[Stored items from a collection]
_ _ _ _

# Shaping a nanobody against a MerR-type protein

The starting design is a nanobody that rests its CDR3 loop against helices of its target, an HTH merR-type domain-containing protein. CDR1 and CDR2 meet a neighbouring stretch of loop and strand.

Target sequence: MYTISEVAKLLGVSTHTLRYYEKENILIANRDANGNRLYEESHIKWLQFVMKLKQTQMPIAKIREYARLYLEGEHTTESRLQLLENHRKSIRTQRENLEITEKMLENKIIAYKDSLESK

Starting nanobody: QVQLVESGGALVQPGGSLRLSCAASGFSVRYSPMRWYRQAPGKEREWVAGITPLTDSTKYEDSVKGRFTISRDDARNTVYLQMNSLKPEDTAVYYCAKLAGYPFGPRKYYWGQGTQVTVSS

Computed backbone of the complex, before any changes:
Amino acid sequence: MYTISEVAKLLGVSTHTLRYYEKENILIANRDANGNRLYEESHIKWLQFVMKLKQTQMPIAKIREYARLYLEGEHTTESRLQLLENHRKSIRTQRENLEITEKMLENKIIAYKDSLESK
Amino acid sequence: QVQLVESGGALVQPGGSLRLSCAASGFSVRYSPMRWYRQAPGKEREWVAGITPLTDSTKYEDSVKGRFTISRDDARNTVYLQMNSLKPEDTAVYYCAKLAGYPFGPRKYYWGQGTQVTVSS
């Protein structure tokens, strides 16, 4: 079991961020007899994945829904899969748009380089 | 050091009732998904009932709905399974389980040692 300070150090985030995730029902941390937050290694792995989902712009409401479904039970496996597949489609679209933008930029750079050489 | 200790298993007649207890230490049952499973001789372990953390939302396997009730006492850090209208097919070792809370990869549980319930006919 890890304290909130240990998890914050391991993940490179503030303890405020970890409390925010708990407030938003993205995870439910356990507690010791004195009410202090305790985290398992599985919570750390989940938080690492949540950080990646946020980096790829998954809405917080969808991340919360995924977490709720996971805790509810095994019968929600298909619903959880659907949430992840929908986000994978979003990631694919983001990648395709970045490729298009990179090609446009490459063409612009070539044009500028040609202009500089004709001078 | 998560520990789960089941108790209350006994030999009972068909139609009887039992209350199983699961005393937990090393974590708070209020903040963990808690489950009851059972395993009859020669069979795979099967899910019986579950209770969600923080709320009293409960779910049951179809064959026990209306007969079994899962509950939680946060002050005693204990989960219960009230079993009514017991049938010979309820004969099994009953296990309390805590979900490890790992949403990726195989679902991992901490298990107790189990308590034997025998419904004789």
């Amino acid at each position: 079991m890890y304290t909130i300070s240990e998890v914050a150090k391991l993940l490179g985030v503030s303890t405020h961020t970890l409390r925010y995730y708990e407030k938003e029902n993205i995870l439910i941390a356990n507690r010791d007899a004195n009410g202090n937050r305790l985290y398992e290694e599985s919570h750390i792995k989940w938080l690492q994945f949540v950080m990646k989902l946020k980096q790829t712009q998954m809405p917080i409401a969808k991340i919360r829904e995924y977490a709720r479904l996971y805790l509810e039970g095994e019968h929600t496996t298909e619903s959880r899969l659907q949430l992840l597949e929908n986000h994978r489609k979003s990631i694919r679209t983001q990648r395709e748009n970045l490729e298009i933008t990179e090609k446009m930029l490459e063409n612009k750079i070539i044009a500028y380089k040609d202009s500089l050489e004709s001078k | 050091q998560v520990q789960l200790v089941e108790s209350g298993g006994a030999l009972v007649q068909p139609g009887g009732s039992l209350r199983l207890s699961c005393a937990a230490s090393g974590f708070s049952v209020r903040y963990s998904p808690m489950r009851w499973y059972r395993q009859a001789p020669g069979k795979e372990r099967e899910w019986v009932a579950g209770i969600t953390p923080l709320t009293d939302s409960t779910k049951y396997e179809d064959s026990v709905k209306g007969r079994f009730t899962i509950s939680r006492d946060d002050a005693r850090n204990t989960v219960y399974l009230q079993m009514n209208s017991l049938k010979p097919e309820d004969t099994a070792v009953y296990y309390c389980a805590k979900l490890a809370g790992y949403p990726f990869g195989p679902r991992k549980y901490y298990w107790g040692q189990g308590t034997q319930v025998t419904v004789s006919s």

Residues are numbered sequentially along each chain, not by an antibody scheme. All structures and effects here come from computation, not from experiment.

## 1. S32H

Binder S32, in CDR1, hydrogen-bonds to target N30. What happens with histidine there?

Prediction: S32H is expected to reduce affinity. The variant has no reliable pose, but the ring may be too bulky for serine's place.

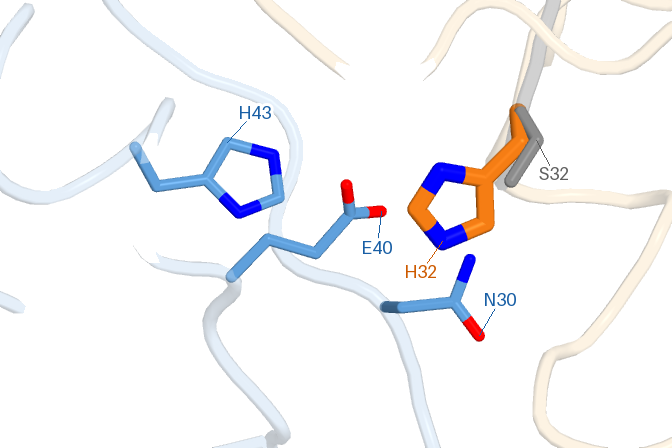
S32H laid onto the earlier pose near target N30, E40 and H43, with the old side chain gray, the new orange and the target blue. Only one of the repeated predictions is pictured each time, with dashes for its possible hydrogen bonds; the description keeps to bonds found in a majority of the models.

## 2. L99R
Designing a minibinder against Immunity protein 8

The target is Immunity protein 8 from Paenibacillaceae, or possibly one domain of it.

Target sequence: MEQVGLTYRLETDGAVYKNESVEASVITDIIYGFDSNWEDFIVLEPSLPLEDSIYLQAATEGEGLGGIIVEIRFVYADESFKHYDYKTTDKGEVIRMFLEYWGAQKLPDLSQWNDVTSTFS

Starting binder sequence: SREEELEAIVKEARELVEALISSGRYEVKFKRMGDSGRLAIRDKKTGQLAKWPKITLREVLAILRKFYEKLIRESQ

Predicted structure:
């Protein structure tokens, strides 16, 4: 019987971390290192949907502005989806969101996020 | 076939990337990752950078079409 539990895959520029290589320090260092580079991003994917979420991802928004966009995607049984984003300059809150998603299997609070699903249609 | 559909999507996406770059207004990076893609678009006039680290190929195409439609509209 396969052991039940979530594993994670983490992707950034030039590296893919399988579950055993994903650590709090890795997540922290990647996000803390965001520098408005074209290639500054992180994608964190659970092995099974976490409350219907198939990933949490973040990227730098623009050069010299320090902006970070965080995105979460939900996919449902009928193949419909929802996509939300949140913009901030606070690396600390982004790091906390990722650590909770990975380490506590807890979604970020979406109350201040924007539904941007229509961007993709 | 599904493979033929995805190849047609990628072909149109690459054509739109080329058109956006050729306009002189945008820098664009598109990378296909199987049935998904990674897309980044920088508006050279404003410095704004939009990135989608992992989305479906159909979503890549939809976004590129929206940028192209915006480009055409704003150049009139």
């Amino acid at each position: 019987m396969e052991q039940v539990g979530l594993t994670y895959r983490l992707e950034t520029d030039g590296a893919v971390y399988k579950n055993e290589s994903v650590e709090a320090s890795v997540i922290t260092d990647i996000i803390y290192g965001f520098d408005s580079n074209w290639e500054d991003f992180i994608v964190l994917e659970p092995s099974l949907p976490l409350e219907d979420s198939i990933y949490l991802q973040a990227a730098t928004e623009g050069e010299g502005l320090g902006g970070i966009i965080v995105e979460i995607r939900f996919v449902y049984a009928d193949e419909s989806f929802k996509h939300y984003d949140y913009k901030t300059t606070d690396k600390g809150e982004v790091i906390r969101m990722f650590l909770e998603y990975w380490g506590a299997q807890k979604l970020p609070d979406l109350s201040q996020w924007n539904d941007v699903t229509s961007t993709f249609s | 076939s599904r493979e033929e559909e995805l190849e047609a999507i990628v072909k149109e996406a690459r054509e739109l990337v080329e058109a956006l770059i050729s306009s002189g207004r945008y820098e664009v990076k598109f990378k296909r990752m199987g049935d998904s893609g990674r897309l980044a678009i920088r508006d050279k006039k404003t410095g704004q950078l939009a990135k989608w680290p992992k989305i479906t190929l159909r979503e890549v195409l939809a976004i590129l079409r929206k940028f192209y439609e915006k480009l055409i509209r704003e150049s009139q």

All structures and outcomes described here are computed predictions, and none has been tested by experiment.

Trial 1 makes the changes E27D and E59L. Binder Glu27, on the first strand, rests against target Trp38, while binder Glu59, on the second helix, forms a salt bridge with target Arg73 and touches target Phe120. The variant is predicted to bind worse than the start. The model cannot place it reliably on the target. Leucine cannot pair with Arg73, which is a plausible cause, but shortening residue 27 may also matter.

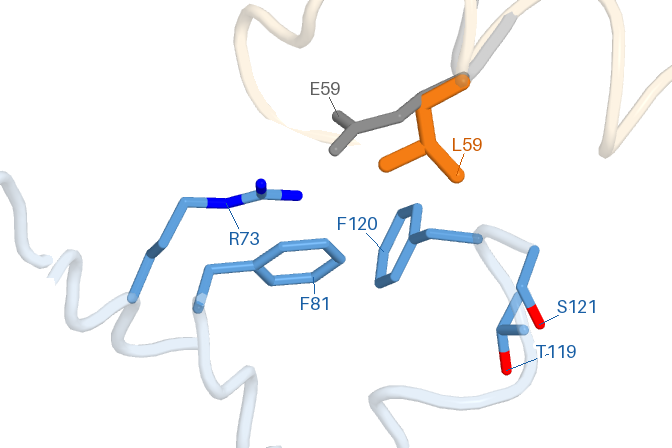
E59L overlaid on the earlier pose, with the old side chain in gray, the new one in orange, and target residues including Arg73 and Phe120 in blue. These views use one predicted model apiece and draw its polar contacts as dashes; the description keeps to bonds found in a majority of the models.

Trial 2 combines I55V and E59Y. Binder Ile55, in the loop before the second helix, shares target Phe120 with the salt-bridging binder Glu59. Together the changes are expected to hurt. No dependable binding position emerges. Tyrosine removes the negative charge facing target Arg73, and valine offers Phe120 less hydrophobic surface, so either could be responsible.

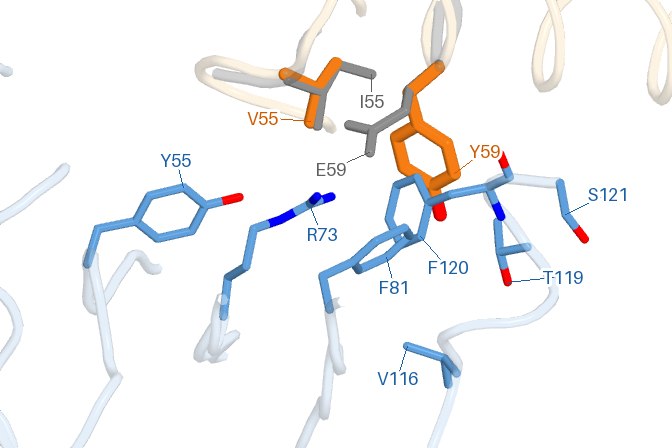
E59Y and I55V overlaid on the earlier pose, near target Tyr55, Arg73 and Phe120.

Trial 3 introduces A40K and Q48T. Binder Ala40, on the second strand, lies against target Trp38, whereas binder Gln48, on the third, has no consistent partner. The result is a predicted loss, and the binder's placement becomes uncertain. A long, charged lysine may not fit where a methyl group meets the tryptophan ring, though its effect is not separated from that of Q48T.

_ _ _ _

Work required: Reproduce exactly, please, only the lines from the start of the data above to the line that contains "The starting design", with both ends kept.

Solution for this exercise:
# Shaping a nanobody against a MerR-type protein

The starting design is a nanobody that rests its CDR3 loop against helices of its target, an HTH merR-type domain-containing protein. CDR1 and CDR2 meet a neighbouring stretch of loop and strand.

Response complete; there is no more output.